The House passed similar legislation in July and with the Senate’s approval, the bill will now be sent to President Trump, who is expected to sign it into law.
The action does not just scrap this rule, but also prevents the CFPB from writing a “substantially similar” rule down the road without congressional action.
The vote late Tuesday caps a fractious fight between the CFPB and the industry in which it was unclear whether Republicans would be able to gather the necessary support in the Senate. It also marks the financial services industry's most significant legislative victory this year.
In a statement after the vote, CFPB Director Richard Cordray said the vote was "a giant setback for every consumer in this country."
"Wall Street won and ordinary people lost," Cordray said. "Companies like Wells Fargo and Equifax remain free to break the law without fear of legal blowback from their customers."

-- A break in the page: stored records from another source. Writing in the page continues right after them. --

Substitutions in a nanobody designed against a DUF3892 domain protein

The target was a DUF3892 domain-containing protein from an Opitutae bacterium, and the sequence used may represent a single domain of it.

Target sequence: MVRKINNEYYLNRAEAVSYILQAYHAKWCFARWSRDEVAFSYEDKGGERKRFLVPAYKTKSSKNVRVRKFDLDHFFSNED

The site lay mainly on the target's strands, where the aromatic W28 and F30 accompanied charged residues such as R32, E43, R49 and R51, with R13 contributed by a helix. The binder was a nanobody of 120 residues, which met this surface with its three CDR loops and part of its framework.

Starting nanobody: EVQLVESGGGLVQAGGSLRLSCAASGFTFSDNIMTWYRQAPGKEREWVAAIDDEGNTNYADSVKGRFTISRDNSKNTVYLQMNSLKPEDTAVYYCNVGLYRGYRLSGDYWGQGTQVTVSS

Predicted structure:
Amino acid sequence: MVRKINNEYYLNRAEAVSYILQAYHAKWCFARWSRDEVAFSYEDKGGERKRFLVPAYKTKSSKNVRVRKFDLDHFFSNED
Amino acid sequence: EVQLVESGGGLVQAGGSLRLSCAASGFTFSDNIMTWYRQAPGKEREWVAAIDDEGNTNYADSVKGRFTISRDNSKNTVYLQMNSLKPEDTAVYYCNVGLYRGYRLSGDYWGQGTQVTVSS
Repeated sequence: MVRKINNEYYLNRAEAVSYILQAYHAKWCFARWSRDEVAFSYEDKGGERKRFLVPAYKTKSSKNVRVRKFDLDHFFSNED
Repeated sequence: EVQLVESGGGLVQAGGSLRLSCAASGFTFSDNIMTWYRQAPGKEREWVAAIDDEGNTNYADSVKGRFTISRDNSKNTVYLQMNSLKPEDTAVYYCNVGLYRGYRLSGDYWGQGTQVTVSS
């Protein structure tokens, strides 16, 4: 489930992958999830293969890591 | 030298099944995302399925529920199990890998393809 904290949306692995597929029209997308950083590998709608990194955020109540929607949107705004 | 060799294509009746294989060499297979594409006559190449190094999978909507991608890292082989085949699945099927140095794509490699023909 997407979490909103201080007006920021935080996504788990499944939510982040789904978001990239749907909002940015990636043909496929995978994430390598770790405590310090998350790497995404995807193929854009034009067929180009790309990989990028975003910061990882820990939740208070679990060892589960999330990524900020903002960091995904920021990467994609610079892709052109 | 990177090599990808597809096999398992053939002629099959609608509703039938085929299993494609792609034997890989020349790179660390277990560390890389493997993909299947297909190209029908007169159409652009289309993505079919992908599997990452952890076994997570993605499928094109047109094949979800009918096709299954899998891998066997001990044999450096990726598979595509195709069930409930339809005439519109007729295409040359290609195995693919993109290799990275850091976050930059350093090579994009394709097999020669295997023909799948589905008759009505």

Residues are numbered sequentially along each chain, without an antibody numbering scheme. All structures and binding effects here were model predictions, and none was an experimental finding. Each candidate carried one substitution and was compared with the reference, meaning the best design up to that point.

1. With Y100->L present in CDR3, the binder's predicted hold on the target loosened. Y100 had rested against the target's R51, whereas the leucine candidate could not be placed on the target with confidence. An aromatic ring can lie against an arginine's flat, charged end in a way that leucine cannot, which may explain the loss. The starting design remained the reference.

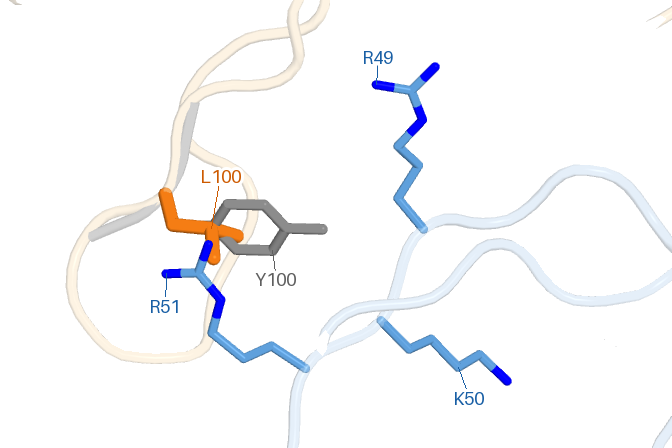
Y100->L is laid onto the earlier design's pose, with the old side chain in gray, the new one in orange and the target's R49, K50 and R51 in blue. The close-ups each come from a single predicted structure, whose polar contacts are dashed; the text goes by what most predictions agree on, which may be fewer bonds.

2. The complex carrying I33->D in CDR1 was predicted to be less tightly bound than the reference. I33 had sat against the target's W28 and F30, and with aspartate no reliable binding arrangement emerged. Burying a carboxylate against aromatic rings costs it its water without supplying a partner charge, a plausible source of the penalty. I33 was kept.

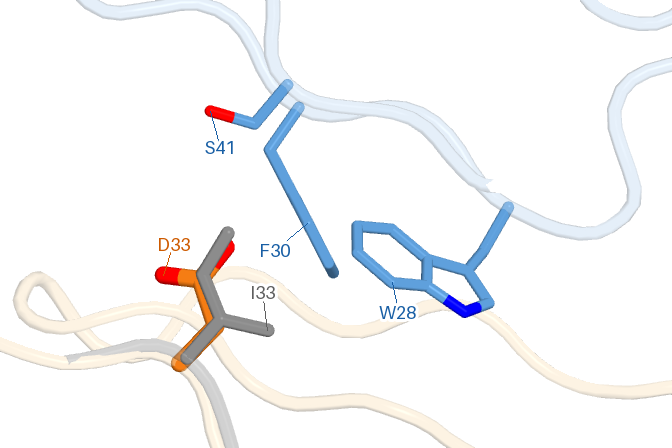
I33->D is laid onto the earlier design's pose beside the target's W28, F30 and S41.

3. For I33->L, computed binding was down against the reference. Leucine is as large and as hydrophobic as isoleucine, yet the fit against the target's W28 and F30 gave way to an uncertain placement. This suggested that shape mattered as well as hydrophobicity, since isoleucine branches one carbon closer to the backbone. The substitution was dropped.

Financial companies and the powerful U.S. Chamber of Commerce both opposed the rule, joining Republicans who claimed that the new regulation would expose financial companies to costly class-action lawsuits that rarely deliver significant compensation for plaintiffs. They pointed to a CFPB study that found that consumers who went through a closed-door arbitration process received more than $5,000 on average opposed to $32 in class-action lawsuits.
"There is no reason for us to enrich a class of lawyers who … bring these lawsuits and see consumers getting pennies on the dollar, which is what the status quo would permit,” said Sen. John Cornyn, R-Texas, in floor debate on Tuesday. "So thankfully, we have the power of the Congressional Review Act to overturn the rule as the House has already done. I urge my colleagues to repeal the CFPB arbitration rules that imposes obvious costs and invisible benefits.”
Senate Banking Committee Chairman Mike Crapo, the Republican from Idaho who led the effort to repeal the CFPB rule, said the "issue here is that we force the resolution of disagreements or disputes in financial transactions into class-action litigation."
"The CFPB's own study said the clear majority of arbitration clauses ... specifically recognize and allow access to small claims court as an alternative to arbitration," he said.
The GOP opposition to the rule was supported by the Treasury Department, which released a report on Monday saying that the CFPB’s arbitration rule would “impose extraordinary cost,” imposing $500 million in additional legal fees that would largely go to plaintiffs’ lawyers. That followed another agency, the Office of the Comptroller of the Currency, which also claimed that the rule would raise legal costs for banks.
Democrats, on the other hand, say that class-action lawsuits were more effective at holding big businesses accountable and offer a viable path for restitution when it comes to smaller claims.
“Who's going to pay $200 upfront to try to get back a $30 fee back? No one,” said Sen. Elizabeth Warren, D-Mass., during a Senate floor speech before the vote. “That's exactly what the banks are counting on.”
Warren and other Democrats have also tied force arbitration agreements to the Wells Fargo phony-accounts scandal and the Equifax data breach. In both cases, the companies used arbitration agreements to try and protect themselves from liability despite operational breakdowns that hurt consumers.
"Forced arbitration hurts the 3.5 million people who had bank accounts fraudulently opened by Wells Fargo," said Sen. Sherrod Brown, D-Ohio, on the Senate floor during debate. "Forced arbitration hurts the 145 million Americans who had their personal data put at risk by Equifax."
During her speech, Warren pointed to the Wells scandal where employees were creating millions of fake accounts for customers in order to meet sales goals.
“If there's no forced arbitration clause in your contract, you have a choice. You can go to court or if your bank offers it you can pursue arbitration. ... Chances are pretty good that if the bank charged you an unauthorized $30 fee that there are other customers in the same boat and that means if you want you can join a class action lawsuit against the bank for free," Warren said. "A class action gives you a chance to get some money back."